## What you have to do
Among the entries below, only the lines starting at the one with "The p.Ala103Thr site, with" and ending at the one with "## Round 2: p.Phe105His", both included, are to be printed exactly.

_ _ _ _

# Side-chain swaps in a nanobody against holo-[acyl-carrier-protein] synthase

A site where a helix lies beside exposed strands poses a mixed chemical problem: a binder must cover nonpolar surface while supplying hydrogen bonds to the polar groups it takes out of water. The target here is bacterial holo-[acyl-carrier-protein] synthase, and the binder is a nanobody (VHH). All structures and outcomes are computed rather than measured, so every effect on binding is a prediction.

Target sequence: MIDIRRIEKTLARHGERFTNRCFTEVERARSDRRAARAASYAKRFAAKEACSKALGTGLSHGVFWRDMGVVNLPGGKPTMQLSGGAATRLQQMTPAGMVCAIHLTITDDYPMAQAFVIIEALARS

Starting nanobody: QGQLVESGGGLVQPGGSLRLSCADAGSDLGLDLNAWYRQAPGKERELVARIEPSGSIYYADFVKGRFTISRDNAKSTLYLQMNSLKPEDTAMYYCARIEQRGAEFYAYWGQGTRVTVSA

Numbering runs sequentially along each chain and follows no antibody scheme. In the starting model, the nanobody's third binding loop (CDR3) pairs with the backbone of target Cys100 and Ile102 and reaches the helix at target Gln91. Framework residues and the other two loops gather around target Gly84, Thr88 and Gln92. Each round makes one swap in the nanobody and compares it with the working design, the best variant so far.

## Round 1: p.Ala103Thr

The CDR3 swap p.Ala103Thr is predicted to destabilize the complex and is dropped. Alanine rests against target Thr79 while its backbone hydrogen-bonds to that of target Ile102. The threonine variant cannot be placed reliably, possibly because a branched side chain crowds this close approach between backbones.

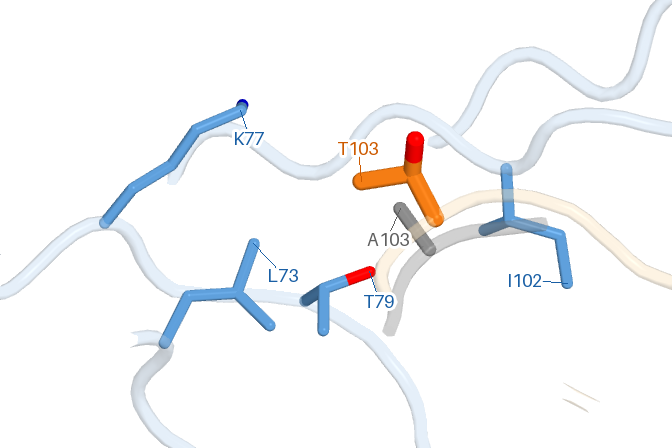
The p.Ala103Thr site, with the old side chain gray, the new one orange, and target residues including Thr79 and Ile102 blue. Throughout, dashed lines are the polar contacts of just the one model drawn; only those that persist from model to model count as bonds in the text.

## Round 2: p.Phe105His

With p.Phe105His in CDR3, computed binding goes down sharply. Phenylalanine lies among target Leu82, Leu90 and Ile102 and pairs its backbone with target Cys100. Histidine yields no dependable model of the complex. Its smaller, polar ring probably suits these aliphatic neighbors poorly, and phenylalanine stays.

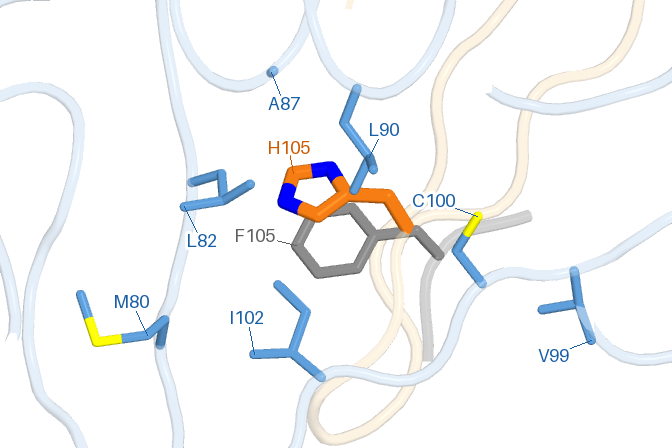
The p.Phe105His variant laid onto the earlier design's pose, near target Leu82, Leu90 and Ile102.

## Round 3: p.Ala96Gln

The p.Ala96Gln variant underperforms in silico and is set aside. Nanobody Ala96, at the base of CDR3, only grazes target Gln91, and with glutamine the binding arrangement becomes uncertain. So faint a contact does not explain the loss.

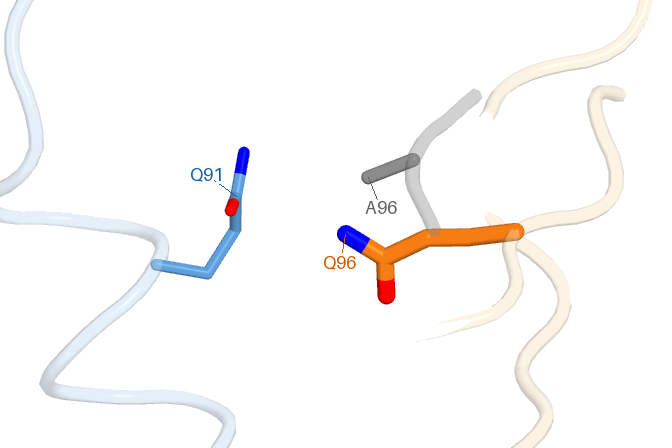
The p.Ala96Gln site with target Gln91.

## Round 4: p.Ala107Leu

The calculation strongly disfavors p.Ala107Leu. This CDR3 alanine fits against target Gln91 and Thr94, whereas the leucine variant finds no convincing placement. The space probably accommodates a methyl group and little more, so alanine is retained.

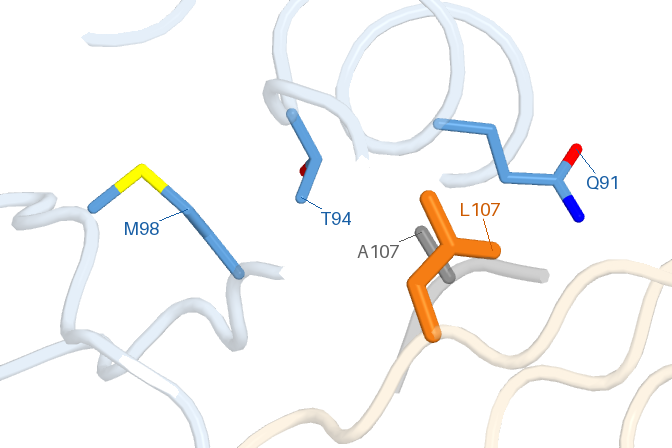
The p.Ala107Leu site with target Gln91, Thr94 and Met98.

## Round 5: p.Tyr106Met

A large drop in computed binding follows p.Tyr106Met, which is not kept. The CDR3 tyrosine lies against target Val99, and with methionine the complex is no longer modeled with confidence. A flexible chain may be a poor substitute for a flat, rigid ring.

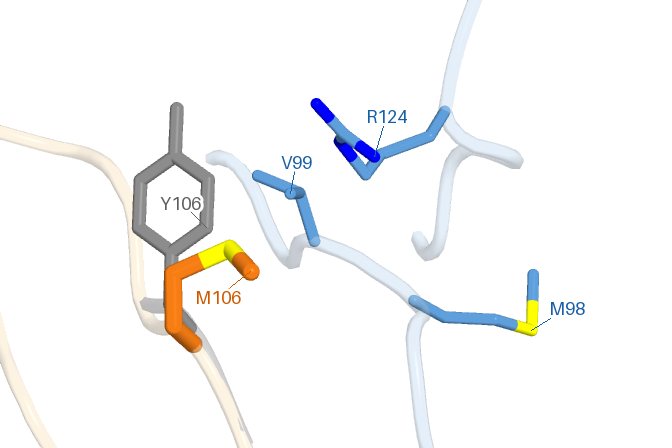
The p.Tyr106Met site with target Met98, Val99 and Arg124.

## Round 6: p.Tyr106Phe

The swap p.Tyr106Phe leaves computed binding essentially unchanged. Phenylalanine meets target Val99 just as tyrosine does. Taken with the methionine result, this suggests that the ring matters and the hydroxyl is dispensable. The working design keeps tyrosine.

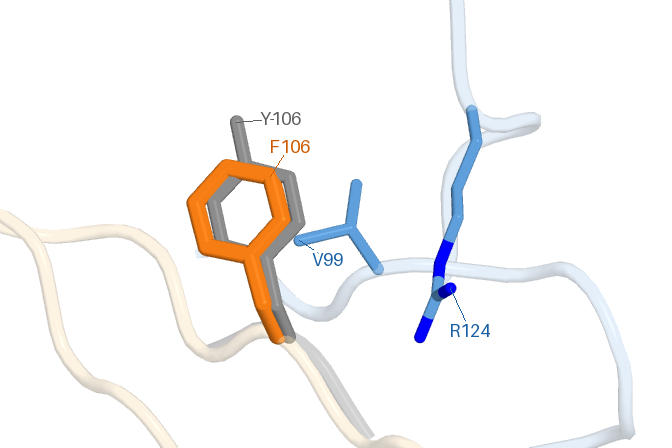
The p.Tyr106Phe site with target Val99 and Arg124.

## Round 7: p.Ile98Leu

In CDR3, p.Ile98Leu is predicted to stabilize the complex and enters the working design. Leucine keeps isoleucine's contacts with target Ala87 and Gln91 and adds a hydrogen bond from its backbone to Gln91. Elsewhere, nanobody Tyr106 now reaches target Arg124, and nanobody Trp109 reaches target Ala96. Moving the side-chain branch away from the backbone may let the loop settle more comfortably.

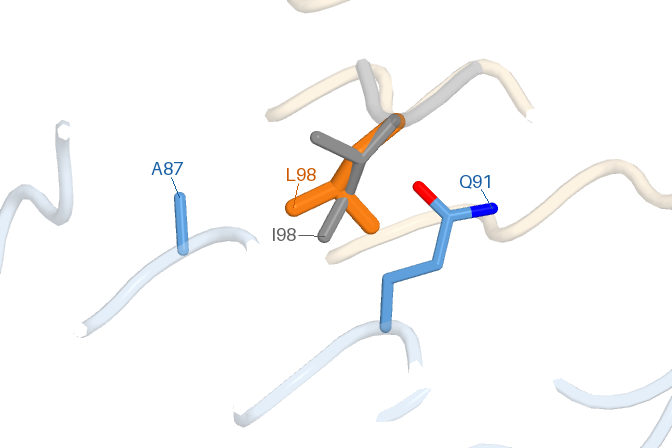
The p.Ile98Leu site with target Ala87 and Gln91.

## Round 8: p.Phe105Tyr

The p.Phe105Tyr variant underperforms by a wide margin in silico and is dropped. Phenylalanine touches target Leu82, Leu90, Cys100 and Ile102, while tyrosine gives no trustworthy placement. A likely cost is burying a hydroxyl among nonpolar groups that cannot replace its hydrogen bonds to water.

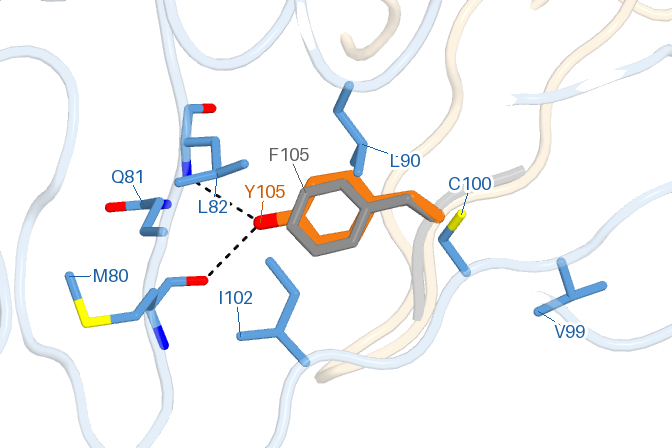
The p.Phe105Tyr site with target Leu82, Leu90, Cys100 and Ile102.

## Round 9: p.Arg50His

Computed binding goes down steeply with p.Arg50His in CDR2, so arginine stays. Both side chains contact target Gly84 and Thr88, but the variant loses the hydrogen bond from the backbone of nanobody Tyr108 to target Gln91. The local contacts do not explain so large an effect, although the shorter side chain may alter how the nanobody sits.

_ _ _ _

## Exercise result
The p.Ala103Thr site, with the old side chain gray, the new one orange, and target residues including Thr79 and Ile102 blue. Throughout, dashed lines are the polar contacts of just the one model drawn; only those that persist from model to model count as bonds in the text.

## Round 2: p.Phe105His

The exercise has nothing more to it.